Cellular expressions of inflammation and CHAC1 in LV myocardium and kidney by day 63 after CRS induction. Upper panel: A to D) Illustrating the microscopic finding (400x) of immunofluorescent (IF) stain for identification of cellular expression of CD68 in LV myocardium (green color). E) Analytical result of number of CD68 expression (%), * vs. other groups with different symbols (†, ‡, §), P<0.0001. F to I) Illustrating the microscopic finding (400x) of IF stain for identification of cellular expression of CD68 in kidney parenchyma (green color).

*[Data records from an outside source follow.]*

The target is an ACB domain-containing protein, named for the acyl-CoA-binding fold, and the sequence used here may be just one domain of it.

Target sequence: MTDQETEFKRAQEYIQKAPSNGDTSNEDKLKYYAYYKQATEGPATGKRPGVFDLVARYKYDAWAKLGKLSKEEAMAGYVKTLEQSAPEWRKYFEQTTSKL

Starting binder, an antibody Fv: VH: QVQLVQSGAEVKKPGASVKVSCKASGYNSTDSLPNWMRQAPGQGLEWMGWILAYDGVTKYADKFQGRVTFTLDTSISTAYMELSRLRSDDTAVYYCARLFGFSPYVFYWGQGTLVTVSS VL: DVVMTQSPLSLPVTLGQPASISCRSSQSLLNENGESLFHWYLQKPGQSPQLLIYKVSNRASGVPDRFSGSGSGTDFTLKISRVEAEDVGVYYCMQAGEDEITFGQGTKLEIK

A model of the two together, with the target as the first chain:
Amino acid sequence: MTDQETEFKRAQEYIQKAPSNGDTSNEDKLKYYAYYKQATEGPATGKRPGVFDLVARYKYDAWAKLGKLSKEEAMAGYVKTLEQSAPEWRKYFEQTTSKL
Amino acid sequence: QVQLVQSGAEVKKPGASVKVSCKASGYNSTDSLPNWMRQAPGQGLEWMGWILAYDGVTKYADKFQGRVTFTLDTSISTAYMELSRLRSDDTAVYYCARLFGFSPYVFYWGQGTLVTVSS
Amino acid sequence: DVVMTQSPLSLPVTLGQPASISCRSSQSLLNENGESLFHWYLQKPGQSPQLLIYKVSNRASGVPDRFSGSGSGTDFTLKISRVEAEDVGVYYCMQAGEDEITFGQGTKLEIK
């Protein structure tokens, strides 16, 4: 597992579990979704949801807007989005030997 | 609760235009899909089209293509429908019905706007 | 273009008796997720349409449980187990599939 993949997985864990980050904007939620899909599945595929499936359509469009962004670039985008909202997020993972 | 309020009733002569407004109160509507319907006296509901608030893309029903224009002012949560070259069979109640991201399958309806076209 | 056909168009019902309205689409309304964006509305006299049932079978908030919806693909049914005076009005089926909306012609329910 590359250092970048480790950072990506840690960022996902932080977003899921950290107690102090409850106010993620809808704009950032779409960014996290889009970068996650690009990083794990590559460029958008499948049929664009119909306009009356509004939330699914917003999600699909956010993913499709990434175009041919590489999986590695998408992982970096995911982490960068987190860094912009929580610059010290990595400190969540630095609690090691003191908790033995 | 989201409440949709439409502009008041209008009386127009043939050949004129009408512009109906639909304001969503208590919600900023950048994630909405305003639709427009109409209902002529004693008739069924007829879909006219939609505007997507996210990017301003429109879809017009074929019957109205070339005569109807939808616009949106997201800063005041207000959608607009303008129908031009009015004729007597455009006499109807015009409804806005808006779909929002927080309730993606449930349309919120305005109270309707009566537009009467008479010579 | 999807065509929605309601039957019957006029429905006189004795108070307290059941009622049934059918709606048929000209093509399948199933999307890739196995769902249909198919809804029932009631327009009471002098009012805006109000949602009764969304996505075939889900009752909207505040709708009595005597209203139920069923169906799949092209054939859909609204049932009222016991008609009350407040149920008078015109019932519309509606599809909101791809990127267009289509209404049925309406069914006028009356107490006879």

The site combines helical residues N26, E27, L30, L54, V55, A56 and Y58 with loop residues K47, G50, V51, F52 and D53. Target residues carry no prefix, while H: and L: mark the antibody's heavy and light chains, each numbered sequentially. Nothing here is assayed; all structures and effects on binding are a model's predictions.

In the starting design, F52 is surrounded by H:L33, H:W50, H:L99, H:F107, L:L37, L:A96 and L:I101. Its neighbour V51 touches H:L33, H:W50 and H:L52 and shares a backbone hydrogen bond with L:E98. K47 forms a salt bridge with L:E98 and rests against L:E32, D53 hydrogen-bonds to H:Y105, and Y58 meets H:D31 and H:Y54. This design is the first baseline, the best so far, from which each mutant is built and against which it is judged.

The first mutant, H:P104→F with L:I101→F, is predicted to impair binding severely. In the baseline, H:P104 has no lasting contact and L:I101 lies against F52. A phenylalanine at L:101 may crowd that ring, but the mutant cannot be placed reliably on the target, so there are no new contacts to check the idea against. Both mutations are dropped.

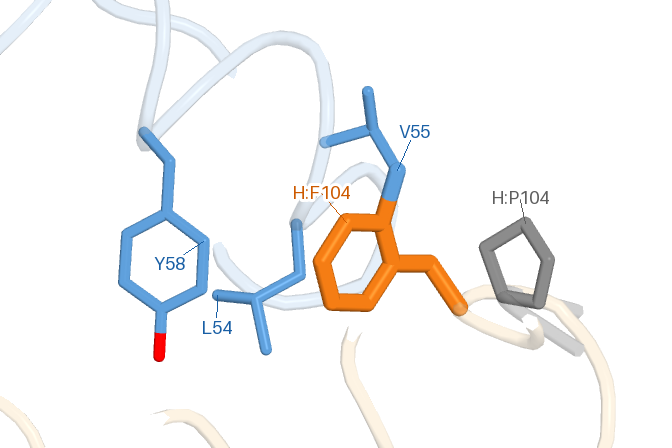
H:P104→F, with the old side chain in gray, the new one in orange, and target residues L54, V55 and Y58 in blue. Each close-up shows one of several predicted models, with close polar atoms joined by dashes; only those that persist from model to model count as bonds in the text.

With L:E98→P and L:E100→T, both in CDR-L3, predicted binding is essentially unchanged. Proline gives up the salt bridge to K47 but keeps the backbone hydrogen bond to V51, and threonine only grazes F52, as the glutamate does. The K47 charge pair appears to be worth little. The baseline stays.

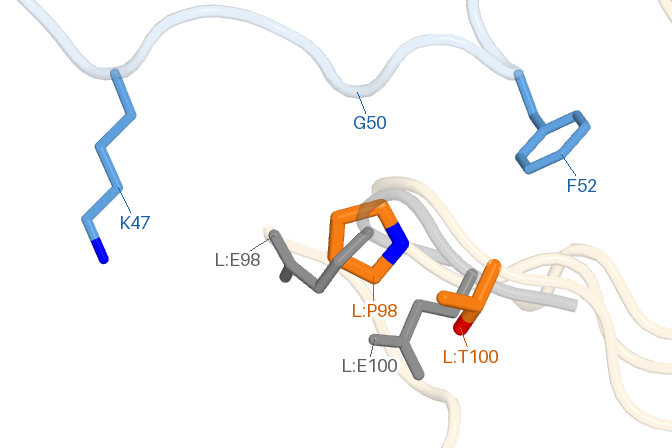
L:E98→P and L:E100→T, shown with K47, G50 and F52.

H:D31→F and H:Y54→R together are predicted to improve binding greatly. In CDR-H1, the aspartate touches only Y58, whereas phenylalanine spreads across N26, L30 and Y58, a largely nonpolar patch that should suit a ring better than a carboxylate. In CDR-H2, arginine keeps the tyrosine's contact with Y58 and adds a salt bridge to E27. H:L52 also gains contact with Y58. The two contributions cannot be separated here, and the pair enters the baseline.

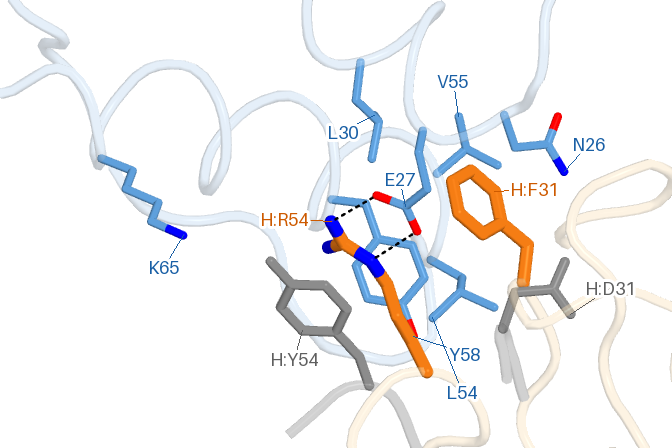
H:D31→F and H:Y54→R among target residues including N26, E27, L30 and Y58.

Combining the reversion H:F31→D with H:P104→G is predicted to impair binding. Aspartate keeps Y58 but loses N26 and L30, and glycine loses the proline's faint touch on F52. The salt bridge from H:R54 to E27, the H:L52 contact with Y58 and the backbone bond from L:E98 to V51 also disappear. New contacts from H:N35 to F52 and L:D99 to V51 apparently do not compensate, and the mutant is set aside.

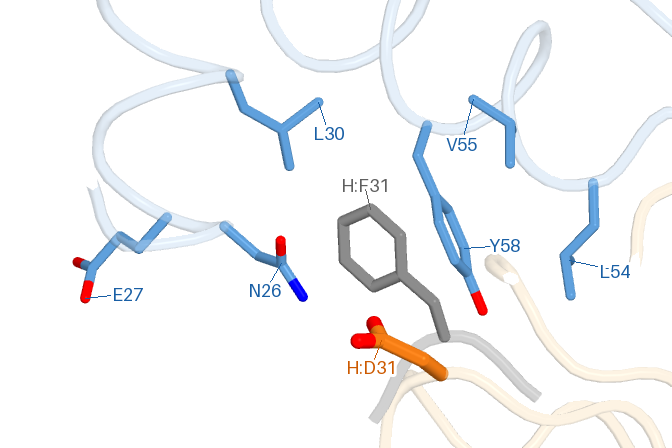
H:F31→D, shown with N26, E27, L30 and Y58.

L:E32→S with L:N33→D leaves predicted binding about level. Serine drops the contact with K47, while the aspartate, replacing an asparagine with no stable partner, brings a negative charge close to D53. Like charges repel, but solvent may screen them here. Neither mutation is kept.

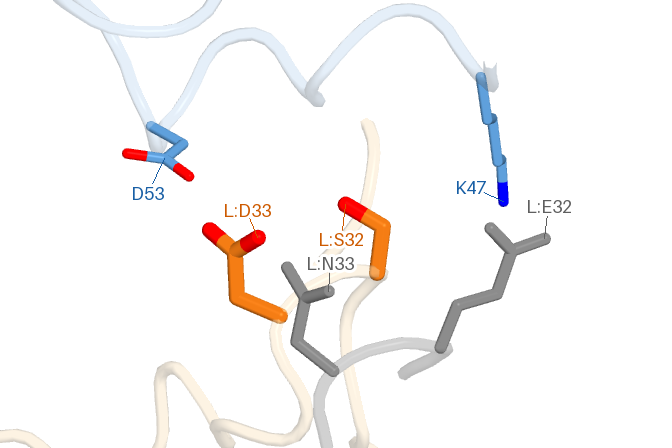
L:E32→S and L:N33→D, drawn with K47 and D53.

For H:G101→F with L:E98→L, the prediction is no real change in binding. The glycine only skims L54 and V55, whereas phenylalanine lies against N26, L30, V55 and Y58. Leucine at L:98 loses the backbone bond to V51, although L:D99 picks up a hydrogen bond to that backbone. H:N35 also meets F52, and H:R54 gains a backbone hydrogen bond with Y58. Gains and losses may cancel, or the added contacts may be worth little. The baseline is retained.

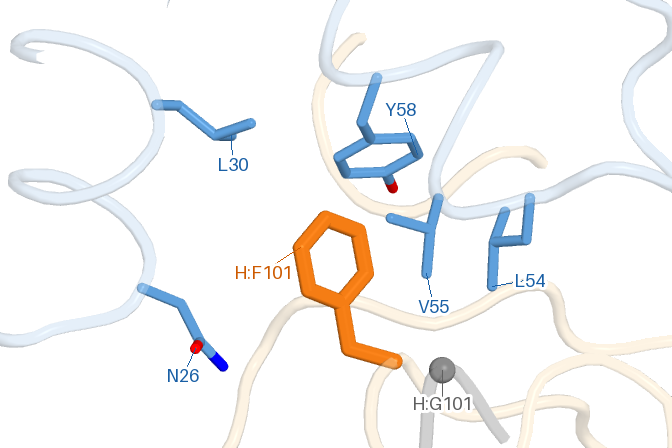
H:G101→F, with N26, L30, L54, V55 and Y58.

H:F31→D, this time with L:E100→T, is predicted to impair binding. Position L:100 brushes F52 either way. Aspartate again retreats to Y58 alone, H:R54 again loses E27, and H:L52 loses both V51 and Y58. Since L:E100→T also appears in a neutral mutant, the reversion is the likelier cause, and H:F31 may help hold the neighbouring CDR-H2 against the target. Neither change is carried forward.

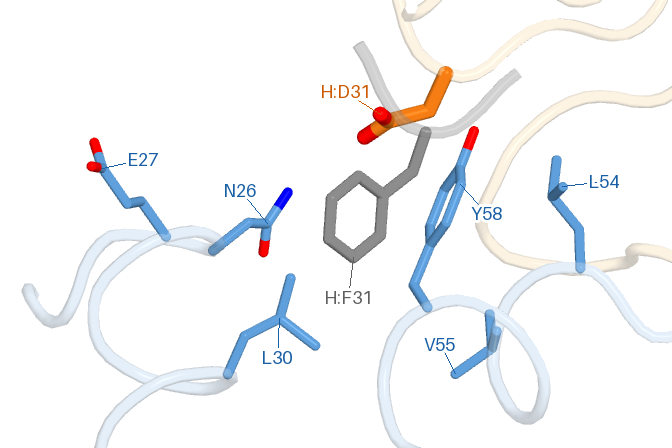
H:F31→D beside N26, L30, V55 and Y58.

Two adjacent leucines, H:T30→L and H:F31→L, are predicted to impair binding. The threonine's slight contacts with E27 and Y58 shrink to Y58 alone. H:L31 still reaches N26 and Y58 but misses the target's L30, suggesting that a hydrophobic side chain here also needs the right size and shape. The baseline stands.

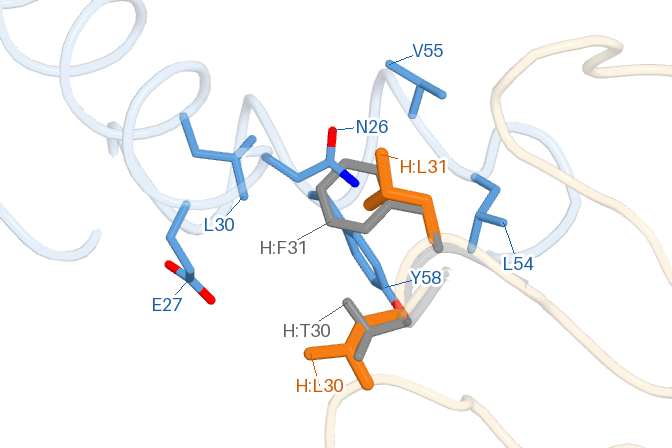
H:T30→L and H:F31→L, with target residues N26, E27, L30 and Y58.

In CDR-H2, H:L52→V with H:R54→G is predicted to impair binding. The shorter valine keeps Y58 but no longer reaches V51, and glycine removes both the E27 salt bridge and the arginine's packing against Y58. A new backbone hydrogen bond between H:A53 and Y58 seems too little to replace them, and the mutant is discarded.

J) Analytical result of number of CD68 expression (%), * vs. other groups with different symbols (†, ‡, §), P<0.0001. Lower panel: A to D) Illustrating the microscopic finding (400x) of immunohistochemical (IHC) stain for identification of cellular expression of CHAC1 in LV myocardium (gray color). E) Analytical result of CHAC1 expression (%), * vs. other groups with different symbols (†, ‡, §), P<0.0001. F to I) Illustrating the microscopic finding (400x) of IHC stain for identification of cellular expression of CHAC1 in kidney parenchyma (gray color). J) Analytical result of CHAC1 expression score, * vs. other groups with different symbols (†, ‡, §), P<0.0001. Scale bar in right lower corner represents 20µm. All statistical analyses were performed by one-way ANOVA, followed by Bonferroni multiple comparison post hoc test (n=6) for each group). Symbols (*, †, ‡, §) indicate significance (at 0.05 level). Feb = febuxostat; CRS = cardiorenal syndrome; LV = left ventricular.

Figure 13

Illustrasting the underlying mechanims of XO indcued cardiorenal syndrome and the impact of Feb treatment on protecting the heart and kidney organs in setting of CRS. NO = nitric oxide; CRS = cardiorenal syndrome; LVEF = left ventricular ejection fraction; ROS = reactive oxygen species; Feb = Febuxostat.